In January 2006, MDZ announced that they were selected by Airwalk and Revolver Magazine as the Unsigned Hero 2006 recipient, which earned them Airwalk, Randall Amps, and Washburn Guitar endorsement deals along with the opening slot for Disturbed at the House of Blues in Anaheim, CA on January 20, 2006. In early 2006, the band entered their studio to begin work on a new album, and they began giving fans a preview of the new tracks at live shows. One of the new tracks, "Spit You Out", was selected to be in the movie Lycan, and MDZ filmed a music video for the single on November 1, 2006. MDZ closed out 2006 by opening several shows for Guns N' Roses.

On May 15, 2007, Modern Day Zero released its second studio album entitled The Wait featuring the first single "Spit You Out." Thom & Jeff of 105.7 The Point began playing "Superhuman" which quickly became a top requested song and turned into the new single.

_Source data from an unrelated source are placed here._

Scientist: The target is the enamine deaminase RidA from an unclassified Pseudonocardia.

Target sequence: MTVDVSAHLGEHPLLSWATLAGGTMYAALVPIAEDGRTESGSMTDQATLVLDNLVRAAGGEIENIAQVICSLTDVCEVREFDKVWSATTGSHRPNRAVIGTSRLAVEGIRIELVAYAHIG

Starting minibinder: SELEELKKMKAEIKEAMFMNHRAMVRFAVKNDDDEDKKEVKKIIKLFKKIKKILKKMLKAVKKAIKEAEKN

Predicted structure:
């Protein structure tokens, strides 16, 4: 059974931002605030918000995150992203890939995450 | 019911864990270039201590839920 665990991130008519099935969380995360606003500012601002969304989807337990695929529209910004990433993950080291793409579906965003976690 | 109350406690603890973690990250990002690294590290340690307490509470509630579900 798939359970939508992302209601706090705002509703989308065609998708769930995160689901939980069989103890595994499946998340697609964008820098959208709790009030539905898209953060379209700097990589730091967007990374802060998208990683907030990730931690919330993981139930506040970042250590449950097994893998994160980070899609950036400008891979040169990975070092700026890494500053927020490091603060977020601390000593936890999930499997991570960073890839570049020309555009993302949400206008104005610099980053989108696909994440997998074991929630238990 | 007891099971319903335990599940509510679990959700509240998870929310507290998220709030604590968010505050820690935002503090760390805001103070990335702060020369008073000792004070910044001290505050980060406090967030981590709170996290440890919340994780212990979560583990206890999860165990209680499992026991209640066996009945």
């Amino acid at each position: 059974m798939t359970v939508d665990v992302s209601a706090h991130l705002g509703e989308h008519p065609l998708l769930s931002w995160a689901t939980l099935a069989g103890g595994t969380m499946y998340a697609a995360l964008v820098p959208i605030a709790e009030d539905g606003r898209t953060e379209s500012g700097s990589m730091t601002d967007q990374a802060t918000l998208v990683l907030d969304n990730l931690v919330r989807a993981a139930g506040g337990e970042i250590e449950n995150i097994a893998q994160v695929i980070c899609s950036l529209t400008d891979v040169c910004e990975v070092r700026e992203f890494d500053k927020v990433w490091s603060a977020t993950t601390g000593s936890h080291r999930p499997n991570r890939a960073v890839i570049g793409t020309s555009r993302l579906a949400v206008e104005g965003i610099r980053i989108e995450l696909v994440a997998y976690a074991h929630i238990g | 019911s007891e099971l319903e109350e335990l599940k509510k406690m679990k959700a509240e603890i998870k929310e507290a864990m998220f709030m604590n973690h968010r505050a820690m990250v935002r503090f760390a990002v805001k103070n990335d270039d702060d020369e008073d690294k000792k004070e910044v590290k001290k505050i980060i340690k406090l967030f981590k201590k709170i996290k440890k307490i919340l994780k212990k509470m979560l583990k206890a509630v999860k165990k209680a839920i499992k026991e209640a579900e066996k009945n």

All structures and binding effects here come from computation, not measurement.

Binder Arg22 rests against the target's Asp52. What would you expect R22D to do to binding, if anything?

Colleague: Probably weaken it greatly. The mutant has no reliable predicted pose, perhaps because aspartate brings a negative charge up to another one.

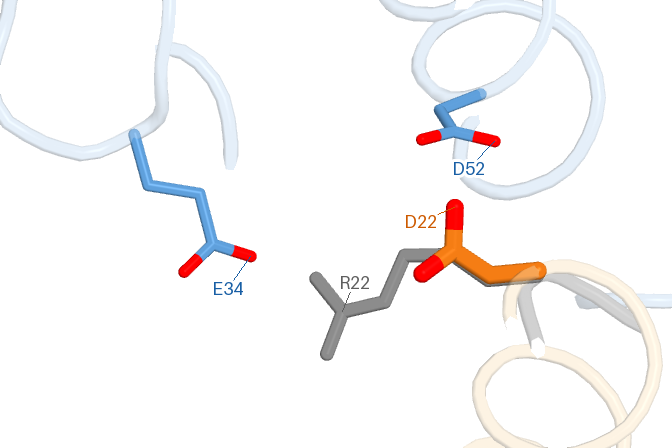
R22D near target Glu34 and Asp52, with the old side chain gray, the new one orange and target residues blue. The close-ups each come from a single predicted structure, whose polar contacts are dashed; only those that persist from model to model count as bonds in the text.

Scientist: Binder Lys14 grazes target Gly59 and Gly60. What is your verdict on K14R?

In November 2007, Modern Day Zero posted a blog on their MySpace page that said the band was going to be taking an extended, indefinite break so that everyone can focus on the other aspects of life. In addition, they said they are not disbanding, only taking a break. November also marked the release of "In Our Lives", a DVD showing a glimpse into the lives of MDZ, available only via their website.

Modern Day Zero played their final show together on December 20, 2007, at Ameristar Casino's Bottleneck Blues Bar in St. Charles, Missouri.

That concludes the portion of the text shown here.